═════ EXTRACTED ENTRIES

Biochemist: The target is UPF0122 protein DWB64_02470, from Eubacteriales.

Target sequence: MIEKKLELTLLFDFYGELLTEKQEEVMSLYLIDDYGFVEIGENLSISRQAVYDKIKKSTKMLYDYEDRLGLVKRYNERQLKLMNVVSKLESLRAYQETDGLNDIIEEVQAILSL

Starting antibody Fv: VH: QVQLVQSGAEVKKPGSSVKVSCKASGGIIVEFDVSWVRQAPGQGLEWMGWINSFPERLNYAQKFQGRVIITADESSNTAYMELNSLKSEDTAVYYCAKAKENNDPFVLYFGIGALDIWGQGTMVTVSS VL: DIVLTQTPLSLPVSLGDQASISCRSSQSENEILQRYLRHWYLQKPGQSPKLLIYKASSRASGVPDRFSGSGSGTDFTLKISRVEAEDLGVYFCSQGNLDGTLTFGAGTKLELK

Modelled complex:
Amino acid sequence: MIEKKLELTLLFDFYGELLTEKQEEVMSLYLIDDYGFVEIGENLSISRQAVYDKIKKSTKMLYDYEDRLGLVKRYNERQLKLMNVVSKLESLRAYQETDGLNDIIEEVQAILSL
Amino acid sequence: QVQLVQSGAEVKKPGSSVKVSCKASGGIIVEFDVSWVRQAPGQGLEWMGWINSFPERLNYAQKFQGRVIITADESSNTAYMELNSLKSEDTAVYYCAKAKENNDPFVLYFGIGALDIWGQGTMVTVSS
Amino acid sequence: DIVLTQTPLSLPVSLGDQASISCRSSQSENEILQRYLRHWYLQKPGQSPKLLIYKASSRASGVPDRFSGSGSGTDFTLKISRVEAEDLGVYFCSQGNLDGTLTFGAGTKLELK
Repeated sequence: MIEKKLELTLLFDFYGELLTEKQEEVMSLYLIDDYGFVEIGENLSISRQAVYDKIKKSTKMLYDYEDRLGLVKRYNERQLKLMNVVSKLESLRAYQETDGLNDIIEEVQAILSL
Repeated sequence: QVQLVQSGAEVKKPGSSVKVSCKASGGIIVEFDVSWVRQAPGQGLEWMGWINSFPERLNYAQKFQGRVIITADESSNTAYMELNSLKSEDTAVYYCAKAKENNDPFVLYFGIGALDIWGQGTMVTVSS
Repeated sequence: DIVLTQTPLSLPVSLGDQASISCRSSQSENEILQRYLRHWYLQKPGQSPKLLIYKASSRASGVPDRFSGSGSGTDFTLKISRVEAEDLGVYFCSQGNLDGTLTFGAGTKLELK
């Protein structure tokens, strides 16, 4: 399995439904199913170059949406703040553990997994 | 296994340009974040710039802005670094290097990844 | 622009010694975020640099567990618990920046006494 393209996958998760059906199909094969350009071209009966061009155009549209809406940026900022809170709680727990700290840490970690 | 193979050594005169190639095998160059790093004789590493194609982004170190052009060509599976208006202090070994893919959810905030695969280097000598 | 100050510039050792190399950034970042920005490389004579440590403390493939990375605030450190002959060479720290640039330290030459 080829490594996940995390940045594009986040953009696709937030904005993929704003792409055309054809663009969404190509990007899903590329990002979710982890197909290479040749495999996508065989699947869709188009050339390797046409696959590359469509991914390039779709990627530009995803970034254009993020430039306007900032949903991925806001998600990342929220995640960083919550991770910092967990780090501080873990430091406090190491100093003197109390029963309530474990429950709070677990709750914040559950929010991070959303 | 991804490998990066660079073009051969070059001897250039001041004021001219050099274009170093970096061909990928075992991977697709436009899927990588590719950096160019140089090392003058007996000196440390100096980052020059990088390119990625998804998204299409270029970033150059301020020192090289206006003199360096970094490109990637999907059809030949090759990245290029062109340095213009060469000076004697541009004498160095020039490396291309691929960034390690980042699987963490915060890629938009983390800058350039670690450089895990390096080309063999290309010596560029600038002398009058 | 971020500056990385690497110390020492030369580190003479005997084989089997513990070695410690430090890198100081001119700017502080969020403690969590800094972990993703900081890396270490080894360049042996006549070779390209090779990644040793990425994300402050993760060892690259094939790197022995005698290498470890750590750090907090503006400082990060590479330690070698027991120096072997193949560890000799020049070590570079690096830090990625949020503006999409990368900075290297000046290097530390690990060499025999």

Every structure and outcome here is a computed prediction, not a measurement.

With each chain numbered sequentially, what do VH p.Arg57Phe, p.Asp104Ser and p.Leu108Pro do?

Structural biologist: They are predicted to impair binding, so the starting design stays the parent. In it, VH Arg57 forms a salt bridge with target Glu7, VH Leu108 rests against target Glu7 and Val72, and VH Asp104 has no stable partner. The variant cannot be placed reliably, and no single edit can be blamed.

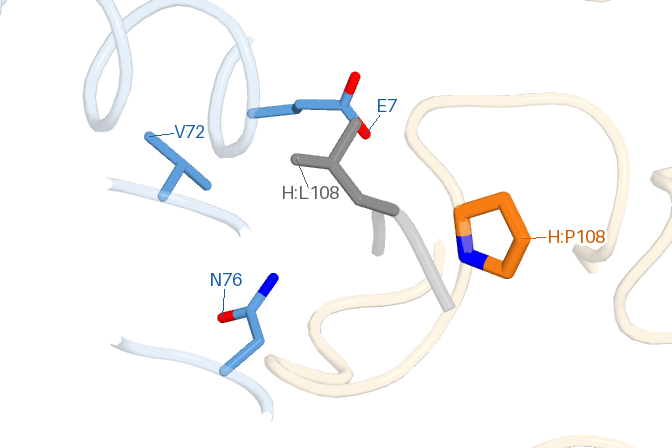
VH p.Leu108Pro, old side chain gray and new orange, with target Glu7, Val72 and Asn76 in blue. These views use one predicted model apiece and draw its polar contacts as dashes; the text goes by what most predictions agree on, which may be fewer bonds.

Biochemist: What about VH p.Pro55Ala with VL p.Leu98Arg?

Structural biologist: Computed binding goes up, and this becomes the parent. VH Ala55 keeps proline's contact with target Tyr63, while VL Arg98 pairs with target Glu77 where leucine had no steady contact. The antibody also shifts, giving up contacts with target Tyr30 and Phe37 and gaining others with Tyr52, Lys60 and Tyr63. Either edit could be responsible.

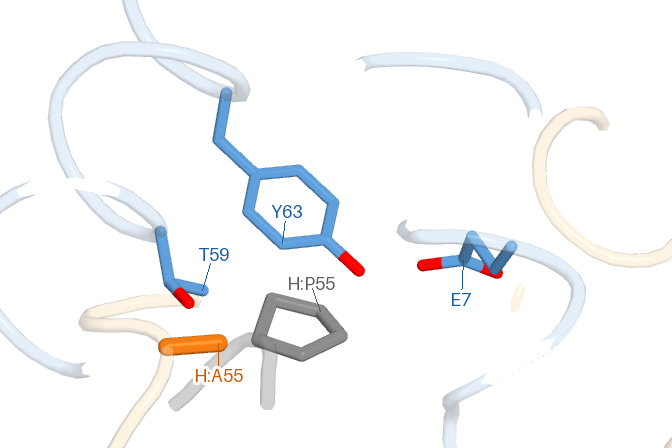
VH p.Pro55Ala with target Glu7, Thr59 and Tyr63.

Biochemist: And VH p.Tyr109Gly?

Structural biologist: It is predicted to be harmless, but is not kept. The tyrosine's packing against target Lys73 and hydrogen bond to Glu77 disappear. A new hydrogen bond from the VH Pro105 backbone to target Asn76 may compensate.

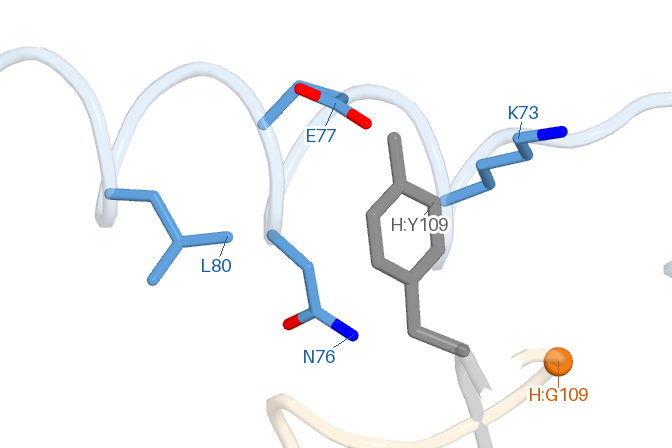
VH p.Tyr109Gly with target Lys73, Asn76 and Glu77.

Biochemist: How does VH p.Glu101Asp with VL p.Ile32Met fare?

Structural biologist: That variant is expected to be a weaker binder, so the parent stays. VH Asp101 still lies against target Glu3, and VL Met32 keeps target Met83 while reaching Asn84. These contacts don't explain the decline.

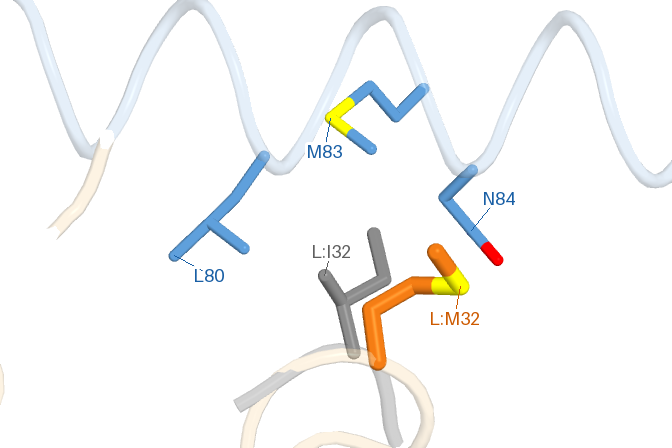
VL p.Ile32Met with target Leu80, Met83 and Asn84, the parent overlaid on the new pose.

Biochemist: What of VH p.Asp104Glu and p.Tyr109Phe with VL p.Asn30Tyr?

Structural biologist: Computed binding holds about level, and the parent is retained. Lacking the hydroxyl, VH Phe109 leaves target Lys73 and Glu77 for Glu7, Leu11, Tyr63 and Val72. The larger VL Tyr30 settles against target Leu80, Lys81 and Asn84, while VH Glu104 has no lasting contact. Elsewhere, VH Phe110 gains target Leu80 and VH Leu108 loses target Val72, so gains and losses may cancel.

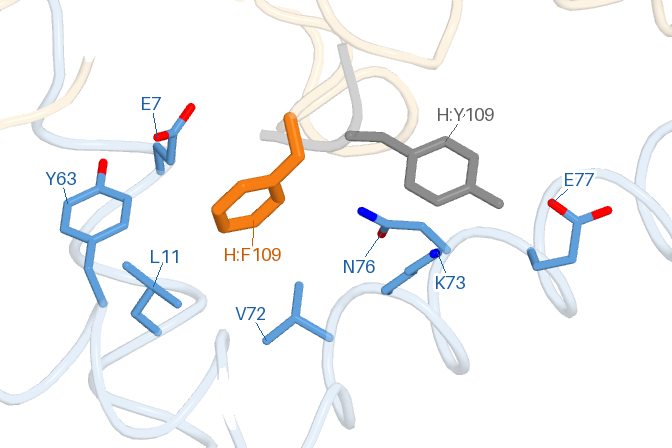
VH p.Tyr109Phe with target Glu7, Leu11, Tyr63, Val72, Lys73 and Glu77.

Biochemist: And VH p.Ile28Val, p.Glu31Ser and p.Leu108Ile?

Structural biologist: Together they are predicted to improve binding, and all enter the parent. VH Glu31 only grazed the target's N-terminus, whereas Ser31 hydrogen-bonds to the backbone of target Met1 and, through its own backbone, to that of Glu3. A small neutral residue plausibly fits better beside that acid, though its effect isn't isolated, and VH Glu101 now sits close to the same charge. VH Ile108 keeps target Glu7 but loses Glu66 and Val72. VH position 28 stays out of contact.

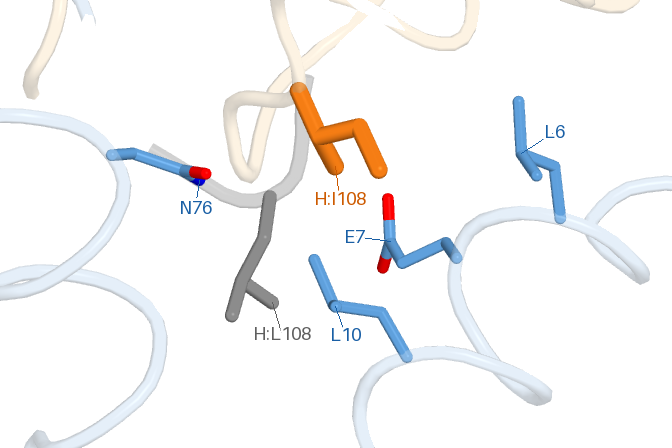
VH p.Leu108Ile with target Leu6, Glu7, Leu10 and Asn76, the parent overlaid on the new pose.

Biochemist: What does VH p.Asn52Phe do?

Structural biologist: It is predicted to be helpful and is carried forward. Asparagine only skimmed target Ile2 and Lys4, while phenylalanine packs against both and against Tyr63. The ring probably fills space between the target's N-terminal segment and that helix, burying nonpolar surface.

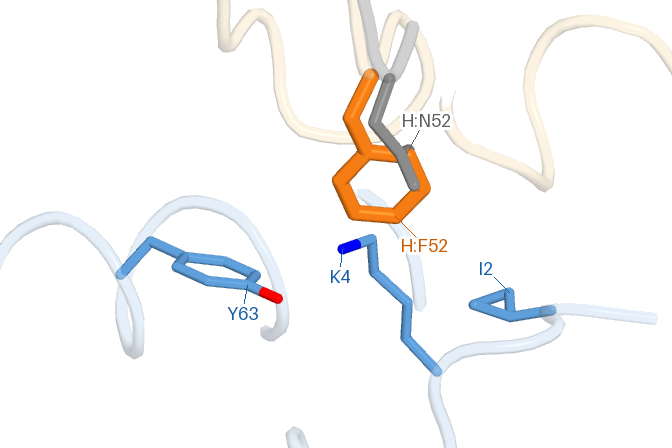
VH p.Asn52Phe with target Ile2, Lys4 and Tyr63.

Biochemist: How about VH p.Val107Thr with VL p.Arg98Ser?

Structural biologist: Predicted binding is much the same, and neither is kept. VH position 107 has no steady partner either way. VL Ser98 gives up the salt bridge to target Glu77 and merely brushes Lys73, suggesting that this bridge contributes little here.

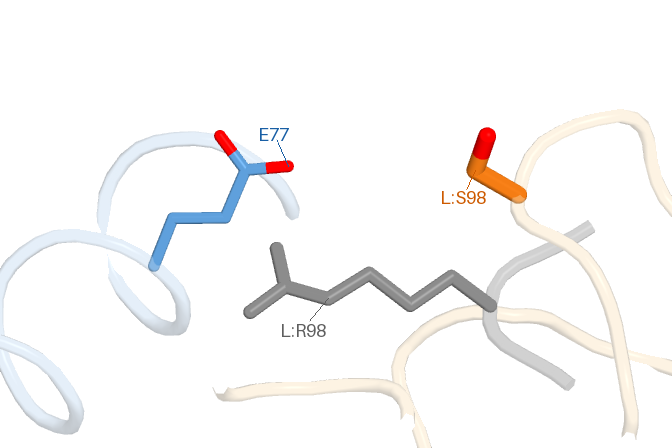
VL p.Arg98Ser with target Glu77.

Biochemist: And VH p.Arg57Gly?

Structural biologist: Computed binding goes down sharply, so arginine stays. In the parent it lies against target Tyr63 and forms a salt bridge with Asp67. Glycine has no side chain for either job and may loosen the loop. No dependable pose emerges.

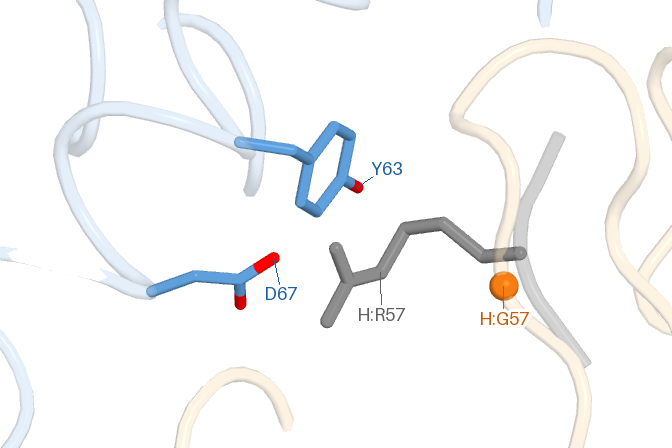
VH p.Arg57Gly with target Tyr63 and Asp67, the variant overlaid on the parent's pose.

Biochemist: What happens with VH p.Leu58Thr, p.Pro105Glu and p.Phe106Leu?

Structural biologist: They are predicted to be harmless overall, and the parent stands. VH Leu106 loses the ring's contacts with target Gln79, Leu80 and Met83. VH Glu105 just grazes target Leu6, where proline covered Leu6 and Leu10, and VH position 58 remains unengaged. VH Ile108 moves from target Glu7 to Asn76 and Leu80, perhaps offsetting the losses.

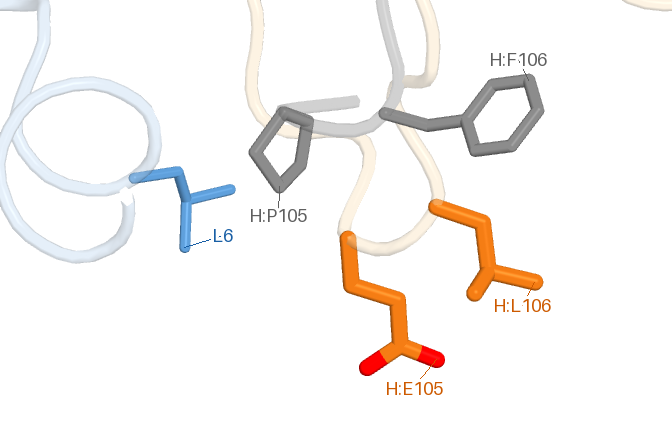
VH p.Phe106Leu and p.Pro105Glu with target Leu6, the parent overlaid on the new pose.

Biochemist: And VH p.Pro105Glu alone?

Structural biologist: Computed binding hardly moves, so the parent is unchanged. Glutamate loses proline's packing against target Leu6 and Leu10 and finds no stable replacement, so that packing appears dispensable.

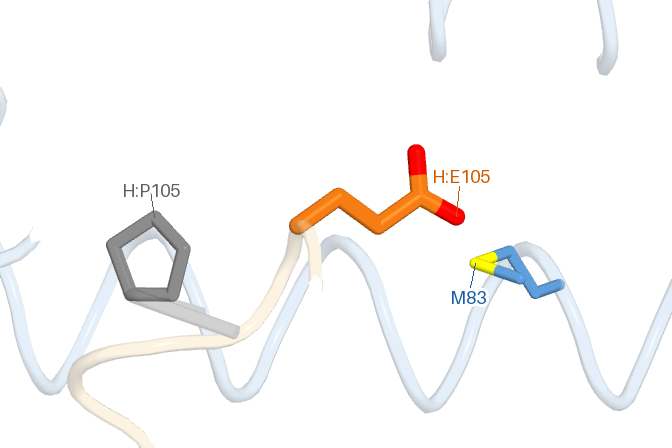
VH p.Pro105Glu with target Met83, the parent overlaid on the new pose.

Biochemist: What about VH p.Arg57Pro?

══════════
═════ EXTRACTED ENTRIES

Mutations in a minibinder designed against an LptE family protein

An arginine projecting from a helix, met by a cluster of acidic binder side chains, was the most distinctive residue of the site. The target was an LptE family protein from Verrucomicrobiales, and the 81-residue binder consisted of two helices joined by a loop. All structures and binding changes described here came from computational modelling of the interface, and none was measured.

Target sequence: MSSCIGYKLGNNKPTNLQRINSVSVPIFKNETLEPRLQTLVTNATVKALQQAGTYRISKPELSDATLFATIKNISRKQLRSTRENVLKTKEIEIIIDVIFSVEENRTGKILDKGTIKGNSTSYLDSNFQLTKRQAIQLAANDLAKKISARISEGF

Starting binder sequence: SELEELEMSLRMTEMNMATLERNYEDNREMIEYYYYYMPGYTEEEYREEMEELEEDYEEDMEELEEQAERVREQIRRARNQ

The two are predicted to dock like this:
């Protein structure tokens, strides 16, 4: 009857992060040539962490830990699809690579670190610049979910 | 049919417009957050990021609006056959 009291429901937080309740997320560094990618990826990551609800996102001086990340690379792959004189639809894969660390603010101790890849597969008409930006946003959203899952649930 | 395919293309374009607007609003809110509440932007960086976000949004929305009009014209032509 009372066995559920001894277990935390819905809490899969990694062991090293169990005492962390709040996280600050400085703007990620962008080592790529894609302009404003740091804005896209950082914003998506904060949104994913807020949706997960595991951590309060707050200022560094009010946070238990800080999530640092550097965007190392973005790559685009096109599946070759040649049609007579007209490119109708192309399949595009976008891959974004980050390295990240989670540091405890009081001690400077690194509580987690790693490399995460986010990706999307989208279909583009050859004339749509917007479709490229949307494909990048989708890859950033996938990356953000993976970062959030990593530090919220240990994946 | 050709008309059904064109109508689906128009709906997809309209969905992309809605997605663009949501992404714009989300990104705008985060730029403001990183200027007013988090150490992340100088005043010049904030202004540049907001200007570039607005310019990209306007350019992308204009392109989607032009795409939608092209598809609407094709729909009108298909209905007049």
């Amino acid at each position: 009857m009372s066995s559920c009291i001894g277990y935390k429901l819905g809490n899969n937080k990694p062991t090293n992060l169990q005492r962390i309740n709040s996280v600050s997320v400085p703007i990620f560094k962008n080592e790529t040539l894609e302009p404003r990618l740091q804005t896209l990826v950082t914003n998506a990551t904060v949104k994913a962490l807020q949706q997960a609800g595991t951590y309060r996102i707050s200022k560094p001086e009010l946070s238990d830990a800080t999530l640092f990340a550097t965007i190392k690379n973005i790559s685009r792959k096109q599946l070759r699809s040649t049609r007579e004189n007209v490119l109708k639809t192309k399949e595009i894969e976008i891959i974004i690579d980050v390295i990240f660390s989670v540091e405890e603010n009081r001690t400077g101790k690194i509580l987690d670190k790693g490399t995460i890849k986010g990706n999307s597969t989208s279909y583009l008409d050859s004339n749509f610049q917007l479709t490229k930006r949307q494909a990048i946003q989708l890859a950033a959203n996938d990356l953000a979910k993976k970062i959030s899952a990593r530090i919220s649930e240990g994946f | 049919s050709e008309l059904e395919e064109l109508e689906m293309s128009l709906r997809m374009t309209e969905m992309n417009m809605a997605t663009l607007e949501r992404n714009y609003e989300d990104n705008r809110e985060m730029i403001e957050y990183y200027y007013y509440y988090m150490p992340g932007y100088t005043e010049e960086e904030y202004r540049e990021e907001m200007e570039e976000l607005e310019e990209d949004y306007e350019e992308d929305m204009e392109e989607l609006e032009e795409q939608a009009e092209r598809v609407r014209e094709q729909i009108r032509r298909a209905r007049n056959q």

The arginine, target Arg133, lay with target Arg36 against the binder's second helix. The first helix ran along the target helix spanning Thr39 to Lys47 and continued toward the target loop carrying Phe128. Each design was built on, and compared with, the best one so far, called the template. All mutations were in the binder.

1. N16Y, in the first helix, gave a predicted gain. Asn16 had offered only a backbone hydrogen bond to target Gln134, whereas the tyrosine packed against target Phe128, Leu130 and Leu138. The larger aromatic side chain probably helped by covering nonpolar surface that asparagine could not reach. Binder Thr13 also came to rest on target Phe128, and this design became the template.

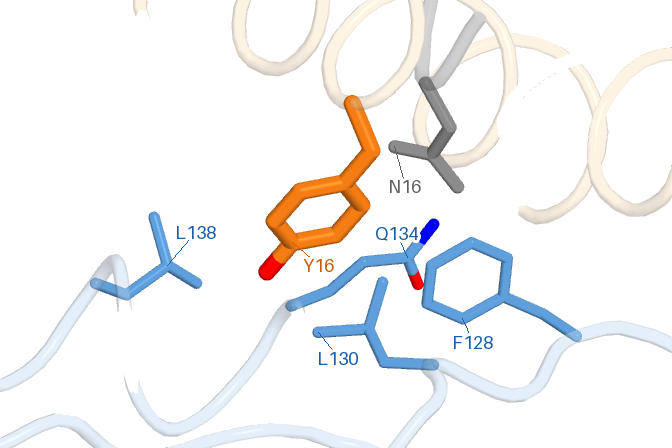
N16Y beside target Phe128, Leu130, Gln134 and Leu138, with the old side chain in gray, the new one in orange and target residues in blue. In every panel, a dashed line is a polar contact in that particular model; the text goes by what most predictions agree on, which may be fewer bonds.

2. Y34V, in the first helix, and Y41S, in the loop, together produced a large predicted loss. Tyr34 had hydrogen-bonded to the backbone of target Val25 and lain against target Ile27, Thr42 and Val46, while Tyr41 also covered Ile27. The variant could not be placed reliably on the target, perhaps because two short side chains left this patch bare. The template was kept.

══════════

> **WORK TASK**:
Copy out every line from the records that has the word "surface".

> **RESPONSE TO THE EXERCISE**:
Structural biologist: It is predicted to be helpful and is carried forward. Asparagine only skimmed target Ile2 and Lys4, while phenylalanine packs against both and against Tyr63. The ring probably fills space between the target's N-terminal segment and that helix, burying nonpolar surface.
1. N16Y, in the first helix, gave a predicted gain. Asn16 had offered only a backbone hydrogen bond to target Gln134, whereas the tyrosine packed against target Phe128, Leu130 and Leu138. The larger aromatic side chain probably helped by covering nonpolar surface that asparagine could not reach. Binder Thr13 also came to rest on target Phe128, and this design became the template.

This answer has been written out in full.